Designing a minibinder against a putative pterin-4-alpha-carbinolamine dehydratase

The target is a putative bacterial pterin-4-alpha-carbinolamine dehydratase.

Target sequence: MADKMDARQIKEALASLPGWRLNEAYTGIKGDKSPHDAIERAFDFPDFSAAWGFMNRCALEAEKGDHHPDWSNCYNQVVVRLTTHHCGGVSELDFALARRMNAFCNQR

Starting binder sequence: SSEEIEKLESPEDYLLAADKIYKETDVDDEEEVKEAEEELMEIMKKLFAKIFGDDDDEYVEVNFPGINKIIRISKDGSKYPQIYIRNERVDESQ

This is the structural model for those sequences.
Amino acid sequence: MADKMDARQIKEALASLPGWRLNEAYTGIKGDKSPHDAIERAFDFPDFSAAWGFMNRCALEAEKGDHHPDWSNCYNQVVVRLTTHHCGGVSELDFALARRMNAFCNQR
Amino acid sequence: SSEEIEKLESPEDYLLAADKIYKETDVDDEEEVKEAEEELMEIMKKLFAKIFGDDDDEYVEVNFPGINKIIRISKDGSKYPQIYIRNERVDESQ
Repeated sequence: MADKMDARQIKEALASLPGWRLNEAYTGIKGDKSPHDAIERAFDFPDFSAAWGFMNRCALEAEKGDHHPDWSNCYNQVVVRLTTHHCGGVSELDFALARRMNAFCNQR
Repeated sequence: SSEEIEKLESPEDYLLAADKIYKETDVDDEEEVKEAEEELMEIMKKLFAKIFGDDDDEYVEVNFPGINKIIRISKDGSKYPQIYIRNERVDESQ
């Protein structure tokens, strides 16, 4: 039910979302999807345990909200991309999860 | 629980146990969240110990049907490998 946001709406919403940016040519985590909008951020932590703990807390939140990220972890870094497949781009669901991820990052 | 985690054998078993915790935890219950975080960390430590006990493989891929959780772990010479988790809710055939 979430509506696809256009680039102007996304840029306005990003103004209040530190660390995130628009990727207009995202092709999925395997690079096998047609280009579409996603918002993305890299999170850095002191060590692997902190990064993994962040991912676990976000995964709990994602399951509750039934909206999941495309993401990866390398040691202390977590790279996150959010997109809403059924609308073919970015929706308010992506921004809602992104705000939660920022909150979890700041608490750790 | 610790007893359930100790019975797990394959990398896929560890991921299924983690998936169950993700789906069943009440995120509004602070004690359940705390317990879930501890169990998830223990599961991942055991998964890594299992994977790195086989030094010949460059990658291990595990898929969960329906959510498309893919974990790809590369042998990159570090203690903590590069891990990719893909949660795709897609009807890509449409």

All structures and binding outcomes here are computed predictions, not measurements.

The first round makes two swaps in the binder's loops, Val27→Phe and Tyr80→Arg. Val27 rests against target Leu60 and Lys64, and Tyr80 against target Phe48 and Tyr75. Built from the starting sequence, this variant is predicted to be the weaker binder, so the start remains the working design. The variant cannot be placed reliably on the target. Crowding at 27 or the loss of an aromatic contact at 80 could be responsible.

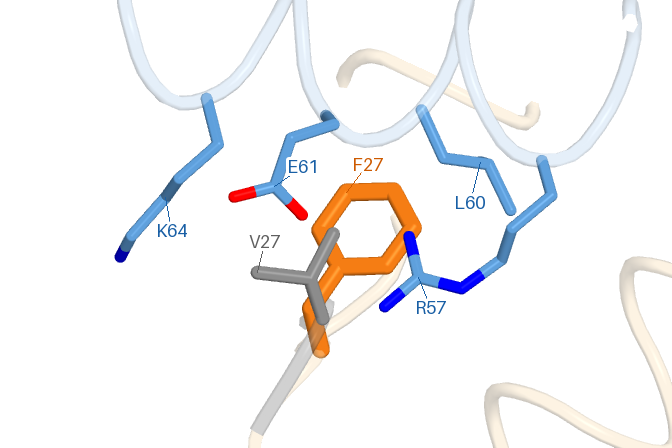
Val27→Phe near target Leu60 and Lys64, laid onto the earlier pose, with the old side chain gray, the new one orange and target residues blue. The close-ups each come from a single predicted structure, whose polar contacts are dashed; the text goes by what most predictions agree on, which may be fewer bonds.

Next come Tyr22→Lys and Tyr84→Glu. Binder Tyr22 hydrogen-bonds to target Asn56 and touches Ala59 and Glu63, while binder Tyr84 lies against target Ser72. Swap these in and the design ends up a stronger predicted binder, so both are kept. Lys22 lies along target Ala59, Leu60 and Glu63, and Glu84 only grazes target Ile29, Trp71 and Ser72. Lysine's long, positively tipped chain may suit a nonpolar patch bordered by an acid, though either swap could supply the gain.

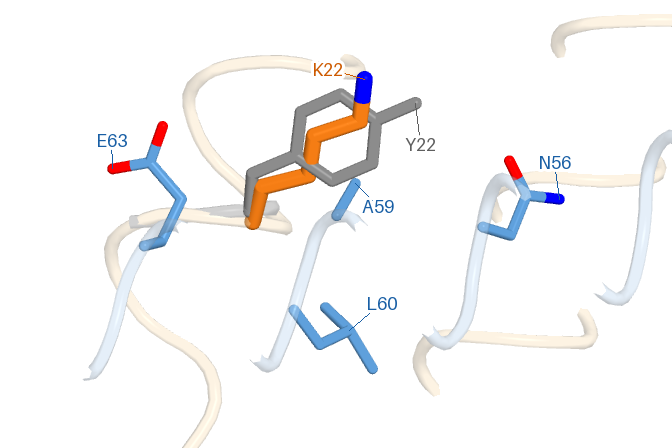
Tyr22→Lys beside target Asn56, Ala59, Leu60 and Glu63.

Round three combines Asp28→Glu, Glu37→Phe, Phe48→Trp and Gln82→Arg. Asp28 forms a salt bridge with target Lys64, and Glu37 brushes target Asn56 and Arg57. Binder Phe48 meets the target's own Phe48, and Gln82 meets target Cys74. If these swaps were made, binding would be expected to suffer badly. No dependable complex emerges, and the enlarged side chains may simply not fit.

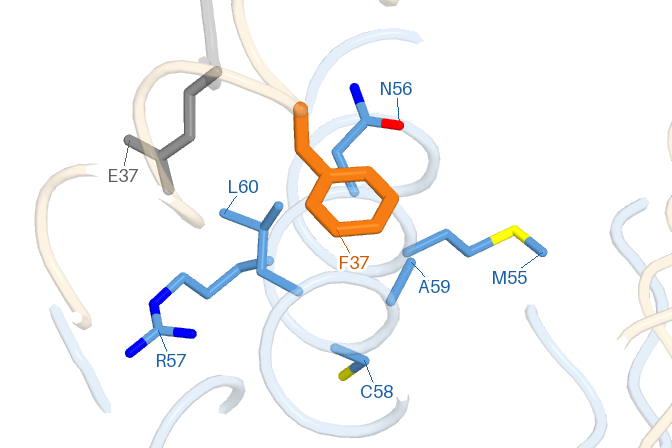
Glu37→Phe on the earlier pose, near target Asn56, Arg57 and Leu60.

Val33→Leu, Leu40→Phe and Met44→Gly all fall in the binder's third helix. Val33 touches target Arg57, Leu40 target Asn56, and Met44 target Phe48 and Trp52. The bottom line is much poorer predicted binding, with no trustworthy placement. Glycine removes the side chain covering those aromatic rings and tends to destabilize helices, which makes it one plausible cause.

_ _ _ _ _ _ _

*Brief*: Full copy, no pictures: write out each line of the data exactly as it stands.

*Task result*:
Designing a minibinder against a putative pterin-4-alpha-carbinolamine dehydratase

The target is a putative bacterial pterin-4-alpha-carbinolamine dehydratase.

Target sequence: MADKMDARQIKEALASLPGWRLNEAYTGIKGDKSPHDAIERAFDFPDFSAAWGFMNRCALEAEKGDHHPDWSNCYNQVVVRLTTHHCGGVSELDFALARRMNAFCNQR

Starting binder sequence: SSEEIEKLESPEDYLLAADKIYKETDVDDEEEVKEAEEELMEIMKKLFAKIFGDDDDEYVEVNFPGINKIIRISKDGSKYPQIYIRNERVDESQ

This is the structural model for those sequences.
Amino acid sequence: MADKMDARQIKEALASLPGWRLNEAYTGIKGDKSPHDAIERAFDFPDFSAAWGFMNRCALEAEKGDHHPDWSNCYNQVVVRLTTHHCGGVSELDFALARRMNAFCNQR
Amino acid sequence: SSEEIEKLESPEDYLLAADKIYKETDVDDEEEVKEAEEELMEIMKKLFAKIFGDDDDEYVEVNFPGINKIIRISKDGSKYPQIYIRNERVDESQ
Repeated sequence: MADKMDARQIKEALASLPGWRLNEAYTGIKGDKSPHDAIERAFDFPDFSAAWGFMNRCALEAEKGDHHPDWSNCYNQVVVRLTTHHCGGVSELDFALARRMNAFCNQR
Repeated sequence: SSEEIEKLESPEDYLLAADKIYKETDVDDEEEVKEAEEELMEIMKKLFAKIFGDDDDEYVEVNFPGINKIIRISKDGSKYPQIYIRNERVDESQ
């Protein structure tokens, strides 16, 4: 039910979302999807345990909200991309999860 | 629980146990969240110990049907490998 946001709406919403940016040519985590909008951020932590703990807390939140990220972890870094497949781009669901991820990052 | 985690054998078993915790935890219950975080960390430590006990493989891929959780772990010479988790809710055939 979430509506696809256009680039102007996304840029306005990003103004209040530190660390995130628009990727207009995202092709999925395997690079096998047609280009579409996603918002993305890299999170850095002191060590692997902190990064993994962040991912676990976000995964709990994602399951509750039934909206999941495309993401990866390398040691202390977590790279996150959010997109809403059924609308073919970015929706308010992506921004809602992104705000939660920022909150979890700041608490750790 | 610790007893359930100790019975797990394959990398896929560890991921299924983690998936169950993700789906069943009440995120509004602070004690359940705390317990879930501890169990998830223990599961991942055991998964890594299992994977790195086989030094010949460059990658291990595990898929969960329906959510498309893919974990790809590369042998990159570090203690903590590069891990990719893909949660795709897609009807890509449409």

All structures and binding outcomes here are computed predictions, not measurements.

The first round makes two swaps in the binder's loops, Val27→Phe and Tyr80→Arg. Val27 rests against target Leu60 and Lys64, and Tyr80 against target Phe48 and Tyr75. Built from the starting sequence, this variant is predicted to be the weaker binder, so the start remains the working design. The variant cannot be placed reliably on the target. Crowding at 27 or the loss of an aromatic contact at 80 could be responsible.

Val27→Phe near target Leu60 and Lys64, laid onto the earlier pose, with the old side chain gray, the new one orange and target residues blue. The close-ups each come from a single predicted structure, whose polar contacts are dashed; the text goes by what most predictions agree on, which may be fewer bonds.

Next come Tyr22→Lys and Tyr84→Glu. Binder Tyr22 hydrogen-bonds to target Asn56 and touches Ala59 and Glu63, while binder Tyr84 lies against target Ser72. Swap these in and the design ends up a stronger predicted binder, so both are kept. Lys22 lies along target Ala59, Leu60 and Glu63, and Glu84 only grazes target Ile29, Trp71 and Ser72. Lysine's long, positively tipped chain may suit a nonpolar patch bordered by an acid, though either swap could supply the gain.

Tyr22→Lys beside target Asn56, Ala59, Leu60 and Glu63.

Round three combines Asp28→Glu, Glu37→Phe, Phe48→Trp and Gln82→Arg. Asp28 forms a salt bridge with target Lys64, and Glu37 brushes target Asn56 and Arg57. Binder Phe48 meets the target's own Phe48, and Gln82 meets target Cys74. If these swaps were made, binding would be expected to suffer badly. No dependable complex emerges, and the enlarged side chains may simply not fit.

Glu37→Phe on the earlier pose, near target Asn56, Arg57 and Leu60.

Val33→Leu, Leu40→Phe and Met44→Gly all fall in the binder's third helix. Val33 touches target Arg57, Leu40 target Asn56, and Met44 target Phe48 and Trp52. The bottom line is much poorer predicted binding, with no trustworthy placement. Glycine removes the side chain covering those aromatic rings and tends to destabilize helices, which makes it one plausible cause.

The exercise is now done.